Raw data: Begin

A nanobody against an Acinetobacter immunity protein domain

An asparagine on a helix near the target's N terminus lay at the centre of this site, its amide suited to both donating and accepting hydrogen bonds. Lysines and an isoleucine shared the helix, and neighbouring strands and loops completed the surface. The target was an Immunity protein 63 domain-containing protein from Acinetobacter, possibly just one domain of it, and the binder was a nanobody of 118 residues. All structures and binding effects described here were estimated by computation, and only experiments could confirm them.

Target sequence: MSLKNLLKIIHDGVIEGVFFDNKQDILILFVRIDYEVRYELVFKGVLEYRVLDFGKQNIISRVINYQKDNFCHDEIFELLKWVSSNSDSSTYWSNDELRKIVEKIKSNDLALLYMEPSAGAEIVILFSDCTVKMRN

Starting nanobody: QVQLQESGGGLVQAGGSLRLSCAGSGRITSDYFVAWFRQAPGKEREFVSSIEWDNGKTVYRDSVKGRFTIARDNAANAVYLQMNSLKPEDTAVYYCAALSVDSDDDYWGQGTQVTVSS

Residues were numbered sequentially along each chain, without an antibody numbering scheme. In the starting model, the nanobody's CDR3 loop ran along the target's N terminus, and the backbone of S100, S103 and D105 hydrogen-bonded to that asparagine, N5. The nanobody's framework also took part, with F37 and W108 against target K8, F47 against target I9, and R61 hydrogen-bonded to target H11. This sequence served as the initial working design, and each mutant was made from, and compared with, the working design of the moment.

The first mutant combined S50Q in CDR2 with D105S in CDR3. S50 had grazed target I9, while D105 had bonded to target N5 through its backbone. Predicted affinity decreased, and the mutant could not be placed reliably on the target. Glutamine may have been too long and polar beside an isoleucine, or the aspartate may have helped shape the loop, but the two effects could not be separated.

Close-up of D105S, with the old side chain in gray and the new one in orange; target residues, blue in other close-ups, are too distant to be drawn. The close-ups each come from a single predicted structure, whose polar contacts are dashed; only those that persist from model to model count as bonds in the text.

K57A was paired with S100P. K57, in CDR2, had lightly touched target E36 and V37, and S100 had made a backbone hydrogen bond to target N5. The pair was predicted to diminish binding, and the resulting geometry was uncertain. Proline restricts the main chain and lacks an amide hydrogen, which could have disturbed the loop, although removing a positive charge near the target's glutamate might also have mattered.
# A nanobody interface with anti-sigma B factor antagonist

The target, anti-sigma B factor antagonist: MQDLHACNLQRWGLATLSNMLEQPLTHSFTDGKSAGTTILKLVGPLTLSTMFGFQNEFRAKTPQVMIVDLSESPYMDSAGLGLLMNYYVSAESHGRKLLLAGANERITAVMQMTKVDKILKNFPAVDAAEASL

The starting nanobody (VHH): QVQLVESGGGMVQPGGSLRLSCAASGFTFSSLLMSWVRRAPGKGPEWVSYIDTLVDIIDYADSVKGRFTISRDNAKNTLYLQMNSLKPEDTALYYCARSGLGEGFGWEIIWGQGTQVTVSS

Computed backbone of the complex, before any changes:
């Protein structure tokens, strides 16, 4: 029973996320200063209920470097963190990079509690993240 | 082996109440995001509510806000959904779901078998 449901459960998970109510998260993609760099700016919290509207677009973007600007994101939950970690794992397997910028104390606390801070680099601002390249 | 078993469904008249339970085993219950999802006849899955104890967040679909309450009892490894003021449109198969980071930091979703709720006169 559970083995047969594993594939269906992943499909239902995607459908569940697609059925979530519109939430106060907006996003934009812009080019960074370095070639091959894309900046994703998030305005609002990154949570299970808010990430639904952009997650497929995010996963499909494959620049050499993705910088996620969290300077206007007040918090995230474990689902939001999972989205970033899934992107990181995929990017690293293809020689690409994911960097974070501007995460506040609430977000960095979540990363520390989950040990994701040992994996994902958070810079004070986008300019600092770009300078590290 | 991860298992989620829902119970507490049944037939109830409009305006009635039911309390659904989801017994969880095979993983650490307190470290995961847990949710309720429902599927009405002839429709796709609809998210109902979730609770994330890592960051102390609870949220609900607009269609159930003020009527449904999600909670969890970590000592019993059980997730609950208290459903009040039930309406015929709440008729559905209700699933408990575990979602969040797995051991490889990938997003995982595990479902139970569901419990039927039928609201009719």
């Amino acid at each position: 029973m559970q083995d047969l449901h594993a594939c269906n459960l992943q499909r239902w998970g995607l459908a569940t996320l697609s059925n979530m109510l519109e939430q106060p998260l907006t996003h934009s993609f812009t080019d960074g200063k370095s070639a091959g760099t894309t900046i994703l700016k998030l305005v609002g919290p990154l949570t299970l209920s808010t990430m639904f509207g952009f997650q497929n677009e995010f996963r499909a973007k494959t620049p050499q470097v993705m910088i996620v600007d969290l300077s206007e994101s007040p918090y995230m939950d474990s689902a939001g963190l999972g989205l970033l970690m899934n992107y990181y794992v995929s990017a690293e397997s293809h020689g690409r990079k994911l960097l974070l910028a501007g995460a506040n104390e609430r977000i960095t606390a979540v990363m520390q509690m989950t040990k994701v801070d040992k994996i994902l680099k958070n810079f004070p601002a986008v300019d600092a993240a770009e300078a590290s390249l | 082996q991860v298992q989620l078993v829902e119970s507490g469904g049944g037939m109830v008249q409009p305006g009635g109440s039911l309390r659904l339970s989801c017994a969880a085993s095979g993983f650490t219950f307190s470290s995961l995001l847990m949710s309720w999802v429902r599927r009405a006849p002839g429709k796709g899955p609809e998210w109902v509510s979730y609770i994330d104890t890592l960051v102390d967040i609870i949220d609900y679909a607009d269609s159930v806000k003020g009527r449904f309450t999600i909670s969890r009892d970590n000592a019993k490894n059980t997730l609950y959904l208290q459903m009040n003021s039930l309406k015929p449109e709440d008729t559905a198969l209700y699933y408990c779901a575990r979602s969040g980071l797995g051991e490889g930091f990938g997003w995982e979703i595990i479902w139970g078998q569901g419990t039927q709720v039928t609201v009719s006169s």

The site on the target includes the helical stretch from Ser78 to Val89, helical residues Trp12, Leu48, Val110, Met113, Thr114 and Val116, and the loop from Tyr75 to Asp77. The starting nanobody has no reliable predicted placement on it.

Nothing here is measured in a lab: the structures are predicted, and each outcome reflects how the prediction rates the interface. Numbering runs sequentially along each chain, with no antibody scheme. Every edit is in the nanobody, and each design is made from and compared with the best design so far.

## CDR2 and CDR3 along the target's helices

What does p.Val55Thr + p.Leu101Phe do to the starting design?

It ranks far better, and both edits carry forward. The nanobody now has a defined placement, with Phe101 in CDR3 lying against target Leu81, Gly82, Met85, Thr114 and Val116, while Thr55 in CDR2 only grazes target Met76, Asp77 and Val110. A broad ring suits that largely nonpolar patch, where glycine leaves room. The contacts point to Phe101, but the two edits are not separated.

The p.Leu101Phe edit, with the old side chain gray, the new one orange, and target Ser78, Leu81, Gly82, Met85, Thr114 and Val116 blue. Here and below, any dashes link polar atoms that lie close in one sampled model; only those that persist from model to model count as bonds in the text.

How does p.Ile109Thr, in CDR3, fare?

Raw data: End

## About this exercise
Every line of the data above that includes "factor" should be listed.

## Result of the task
# A nanobody interface with anti-sigma B factor antagonist
The target, anti-sigma B factor antagonist: MQDLHACNLQRWGLATLSNMLEQPLTHSFTDGKSAGTTILKLVGPLTLSTMFGFQNEFRAKTPQVMIVDLSESPYMDSAGLGLLMNYYVSAESHGRKLLLAGANERITAVMQMTKVDKILKNFPAVDAAEASL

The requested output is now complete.